On April 11th, the first Japanese soldiers appeared at HQ company's encampment.  A Japanese officer ordered the company, with their possessions, out onto the road that ran in front of their encampment.  Once on the road, the soldiers were ordered to kneel along the sides of the road with their possessions in front of them.  As they knelt, the Japanese soldiers, who were passing them, went through their possessions and took whatever they wanted from the Americans.  They remained along the sides of the road for hours.           
    The company finally boarded their trucks and drove to just outside of Mariveles, where they were ordered by the Japanese out of their trucks.  From there, they walked to Mariveles Airfield and were ordered to sit.  As they sat, the POWs noticed a line of Japanese soldiers forming across from them.  They soon realized that this was a firing squad and the Japanese were going to kill them.

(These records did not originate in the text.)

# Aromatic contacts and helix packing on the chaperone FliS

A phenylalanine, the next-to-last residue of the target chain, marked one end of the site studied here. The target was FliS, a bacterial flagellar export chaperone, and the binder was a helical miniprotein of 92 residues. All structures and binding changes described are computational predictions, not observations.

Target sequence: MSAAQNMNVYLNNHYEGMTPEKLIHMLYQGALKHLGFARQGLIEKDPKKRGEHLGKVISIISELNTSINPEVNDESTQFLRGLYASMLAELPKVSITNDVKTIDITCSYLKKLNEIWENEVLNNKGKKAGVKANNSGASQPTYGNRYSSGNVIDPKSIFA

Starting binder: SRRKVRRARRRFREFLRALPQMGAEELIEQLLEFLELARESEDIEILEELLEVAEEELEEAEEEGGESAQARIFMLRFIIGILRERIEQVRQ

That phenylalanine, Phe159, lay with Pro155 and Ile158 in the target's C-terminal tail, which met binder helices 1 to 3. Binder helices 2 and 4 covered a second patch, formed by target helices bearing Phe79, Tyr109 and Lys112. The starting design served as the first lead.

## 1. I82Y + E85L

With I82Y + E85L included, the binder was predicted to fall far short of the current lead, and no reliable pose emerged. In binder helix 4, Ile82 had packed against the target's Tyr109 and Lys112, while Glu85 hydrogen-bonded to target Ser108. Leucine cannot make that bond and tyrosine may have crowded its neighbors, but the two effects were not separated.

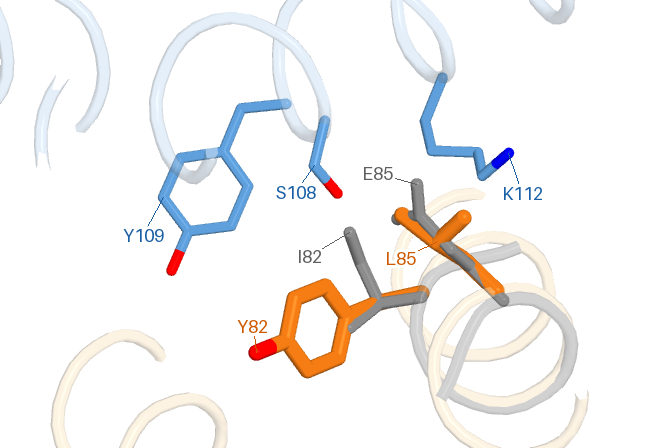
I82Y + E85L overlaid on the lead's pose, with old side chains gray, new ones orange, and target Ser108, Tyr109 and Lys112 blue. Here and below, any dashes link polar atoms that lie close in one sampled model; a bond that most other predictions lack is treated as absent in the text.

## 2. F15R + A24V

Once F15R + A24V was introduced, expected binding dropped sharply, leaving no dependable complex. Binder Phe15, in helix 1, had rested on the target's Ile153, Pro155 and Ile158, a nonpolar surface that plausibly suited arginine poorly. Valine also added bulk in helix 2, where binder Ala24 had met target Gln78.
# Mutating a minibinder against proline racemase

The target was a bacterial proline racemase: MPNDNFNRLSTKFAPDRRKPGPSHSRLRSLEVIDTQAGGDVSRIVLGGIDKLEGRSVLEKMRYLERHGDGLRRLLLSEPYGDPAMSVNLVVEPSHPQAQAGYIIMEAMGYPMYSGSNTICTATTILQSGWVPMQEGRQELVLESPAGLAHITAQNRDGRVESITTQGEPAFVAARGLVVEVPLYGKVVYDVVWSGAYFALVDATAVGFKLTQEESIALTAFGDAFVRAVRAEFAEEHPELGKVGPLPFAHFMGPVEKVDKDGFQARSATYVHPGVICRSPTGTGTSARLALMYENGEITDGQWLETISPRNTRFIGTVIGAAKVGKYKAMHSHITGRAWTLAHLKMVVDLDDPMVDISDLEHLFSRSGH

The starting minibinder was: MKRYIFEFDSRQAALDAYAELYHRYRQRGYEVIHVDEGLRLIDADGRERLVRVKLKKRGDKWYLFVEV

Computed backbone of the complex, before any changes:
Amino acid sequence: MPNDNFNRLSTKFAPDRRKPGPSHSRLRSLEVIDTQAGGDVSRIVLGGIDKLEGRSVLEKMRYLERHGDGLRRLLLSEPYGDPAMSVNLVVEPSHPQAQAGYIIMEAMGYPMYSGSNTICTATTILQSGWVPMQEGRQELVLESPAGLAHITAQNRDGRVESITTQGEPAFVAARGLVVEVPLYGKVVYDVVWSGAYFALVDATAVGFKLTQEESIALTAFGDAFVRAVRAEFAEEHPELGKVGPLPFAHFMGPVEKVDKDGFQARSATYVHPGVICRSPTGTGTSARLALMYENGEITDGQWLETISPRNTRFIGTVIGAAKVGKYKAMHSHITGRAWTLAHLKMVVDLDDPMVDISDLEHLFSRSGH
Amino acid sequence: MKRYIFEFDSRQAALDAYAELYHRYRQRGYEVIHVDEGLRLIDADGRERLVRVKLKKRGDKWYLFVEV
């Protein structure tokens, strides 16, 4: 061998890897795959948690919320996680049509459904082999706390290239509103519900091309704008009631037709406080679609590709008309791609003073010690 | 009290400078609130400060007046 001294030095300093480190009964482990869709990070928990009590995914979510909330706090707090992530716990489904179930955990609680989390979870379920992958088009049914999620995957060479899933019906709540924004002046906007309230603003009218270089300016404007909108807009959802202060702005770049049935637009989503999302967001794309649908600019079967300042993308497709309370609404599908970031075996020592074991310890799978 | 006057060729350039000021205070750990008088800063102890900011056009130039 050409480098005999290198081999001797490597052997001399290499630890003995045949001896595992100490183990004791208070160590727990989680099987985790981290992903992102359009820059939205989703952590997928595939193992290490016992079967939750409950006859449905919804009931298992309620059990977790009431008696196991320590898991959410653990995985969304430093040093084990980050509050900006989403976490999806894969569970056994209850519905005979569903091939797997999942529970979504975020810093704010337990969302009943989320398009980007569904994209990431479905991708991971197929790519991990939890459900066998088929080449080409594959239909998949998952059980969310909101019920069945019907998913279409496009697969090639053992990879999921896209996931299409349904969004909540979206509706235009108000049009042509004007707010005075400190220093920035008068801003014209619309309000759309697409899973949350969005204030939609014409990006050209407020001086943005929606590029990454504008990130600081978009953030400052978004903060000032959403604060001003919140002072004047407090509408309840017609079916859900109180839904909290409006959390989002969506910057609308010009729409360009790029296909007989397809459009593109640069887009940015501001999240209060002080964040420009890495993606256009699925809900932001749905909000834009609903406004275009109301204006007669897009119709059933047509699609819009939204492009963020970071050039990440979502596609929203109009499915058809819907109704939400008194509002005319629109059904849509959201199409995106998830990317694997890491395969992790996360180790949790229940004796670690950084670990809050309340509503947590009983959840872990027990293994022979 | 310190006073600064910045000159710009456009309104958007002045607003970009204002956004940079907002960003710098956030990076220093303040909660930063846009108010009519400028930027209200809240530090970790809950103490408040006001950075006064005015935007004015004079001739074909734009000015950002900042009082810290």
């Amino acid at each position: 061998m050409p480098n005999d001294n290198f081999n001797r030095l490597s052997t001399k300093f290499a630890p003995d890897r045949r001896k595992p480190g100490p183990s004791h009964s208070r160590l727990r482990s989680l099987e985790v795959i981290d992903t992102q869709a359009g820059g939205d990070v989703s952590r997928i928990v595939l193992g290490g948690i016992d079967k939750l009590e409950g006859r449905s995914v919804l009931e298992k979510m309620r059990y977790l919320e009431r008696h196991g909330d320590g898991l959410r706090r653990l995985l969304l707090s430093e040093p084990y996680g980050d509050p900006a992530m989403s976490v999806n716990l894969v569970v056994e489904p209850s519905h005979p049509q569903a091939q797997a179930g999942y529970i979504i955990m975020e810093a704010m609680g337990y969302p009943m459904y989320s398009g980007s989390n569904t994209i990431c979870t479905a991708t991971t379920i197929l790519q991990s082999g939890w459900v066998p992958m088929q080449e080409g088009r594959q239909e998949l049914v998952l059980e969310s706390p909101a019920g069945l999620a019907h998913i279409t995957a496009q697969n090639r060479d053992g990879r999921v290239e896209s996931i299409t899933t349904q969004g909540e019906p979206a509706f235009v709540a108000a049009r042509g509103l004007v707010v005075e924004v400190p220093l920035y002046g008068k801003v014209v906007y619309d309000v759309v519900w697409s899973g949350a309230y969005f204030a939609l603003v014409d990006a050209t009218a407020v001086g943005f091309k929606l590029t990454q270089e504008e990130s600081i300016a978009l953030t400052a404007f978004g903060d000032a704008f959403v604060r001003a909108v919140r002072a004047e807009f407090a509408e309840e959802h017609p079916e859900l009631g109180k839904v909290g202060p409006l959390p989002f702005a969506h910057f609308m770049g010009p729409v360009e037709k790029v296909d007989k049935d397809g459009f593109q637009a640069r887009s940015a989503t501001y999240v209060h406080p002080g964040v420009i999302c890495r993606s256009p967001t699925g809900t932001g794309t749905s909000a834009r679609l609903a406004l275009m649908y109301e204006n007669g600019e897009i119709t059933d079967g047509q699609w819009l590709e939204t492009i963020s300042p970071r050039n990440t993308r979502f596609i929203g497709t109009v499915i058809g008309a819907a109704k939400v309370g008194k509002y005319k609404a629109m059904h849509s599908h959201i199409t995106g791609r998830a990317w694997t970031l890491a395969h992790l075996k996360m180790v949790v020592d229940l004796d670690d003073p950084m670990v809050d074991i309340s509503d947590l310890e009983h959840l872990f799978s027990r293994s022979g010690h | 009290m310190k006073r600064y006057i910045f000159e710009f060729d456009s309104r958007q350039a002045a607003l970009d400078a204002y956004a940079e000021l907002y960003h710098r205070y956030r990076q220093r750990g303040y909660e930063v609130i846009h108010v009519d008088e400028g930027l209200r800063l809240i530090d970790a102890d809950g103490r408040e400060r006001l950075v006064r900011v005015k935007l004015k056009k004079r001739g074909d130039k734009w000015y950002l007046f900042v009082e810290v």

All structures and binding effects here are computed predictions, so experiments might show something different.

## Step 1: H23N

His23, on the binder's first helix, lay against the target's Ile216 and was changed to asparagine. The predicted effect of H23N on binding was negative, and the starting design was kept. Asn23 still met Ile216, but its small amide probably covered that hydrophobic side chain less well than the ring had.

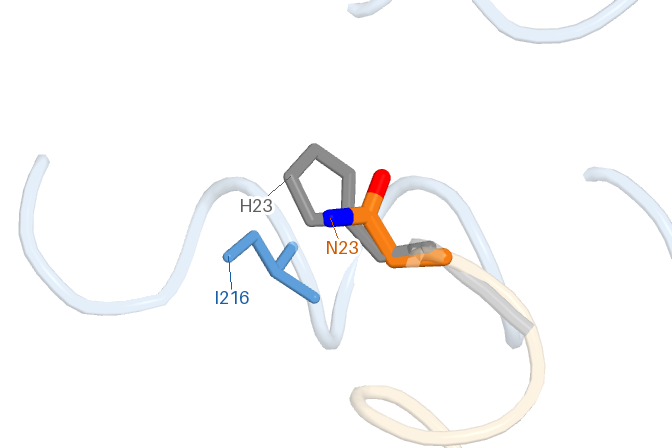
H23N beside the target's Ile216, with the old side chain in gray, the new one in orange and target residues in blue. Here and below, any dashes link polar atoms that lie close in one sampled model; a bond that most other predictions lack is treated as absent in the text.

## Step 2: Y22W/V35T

    As they sat watching and waiting to see what the Japanese intended to do, a Japanese officer pulled up in a car in front of the soldiers.  He got out of the car and spoke to the sergeant in charge of the detail.  The officer got back in the car and drove off.  The sergeant ordered the soldiers to lower their guns.
    
    Later in the day, the POWs were order to move to a schoolyard in Mariveles.  
The POWs were left sitting in the sun for hours.  The Japanese did not feed them or give them water.  Behind the POWs were four Japanese artillery pieces which were firing on Corregidor and Ft. Drum which had not surrendered. Shells from these two American forts began landing among the POWs who could do little to protect themselves since they had no place to hide.  Some POWs were killed by incoming American shells.  One group that tried to hide in a small brick building died when it took a direct hit.  The American guns did succeed in knocking out three of the four Japanese guns.            

    At one point, the POWs were given a rest to be fed.  When rain began to fall, the Japanese canceled the meal and forced the prisoners to march again.  With Albert on the march were Sgt. Ray Vadenbroucke, Sgt. James Bainbridge, and Cpl. Albert Cornils.  Cpl. Cornils was weak and sick and had reached the point that he was going to fall out.  Knowing that if he fell out he would be killed, Albert, Bainbridge and Vadenbroucke took turns helping Cornils so that he would continue the march.

    At San Fernando, Albert and his friends were packed into small wooden boxcars used to haul saugarcane.  The cars could hold forty men or eight horses.  The Japanese packed 100 POWs into each car.  They were packed in so tightly that those who died remained standing until the living left the cars.

    Albert with the other prisoners walked the last few miles to Camp O'Donnell.  This unfinished Philippine Army Base had been pressed into use as a POW Camp.  The camp had one water faucet for over 12,000 POWs.  Disease also ran wild in the camp.
    To lower the death rate among the POWs, the Japanese opened a new camp at Cabanatuan.  Being considered a "healthier" POW, Bert was sent to the camp.  According to records kept by the camp's medical staff, Bert was admitted to the camp hospital with dysentery and Noma disease.  Noma is infection of the mouth or genitals.
    T/Sgt. Albert C. McArthur Jr. died on September 10, 1942, at Cabanatuan POW Camp, from dysentery and Noma, and was buried in the camp cemetery.  In March 1943, six months after his death, his wife and parents received word that he was a POW and did not learn of his death until June 1943.

    After the war, Bert's remains were exhumed and identified by the remains recovery team.  At the request of his family, T/Sgt. Albert McArthur was buried in Plot B, Row 7, Grave 18, at the new American Military Cemetery outside of Manila.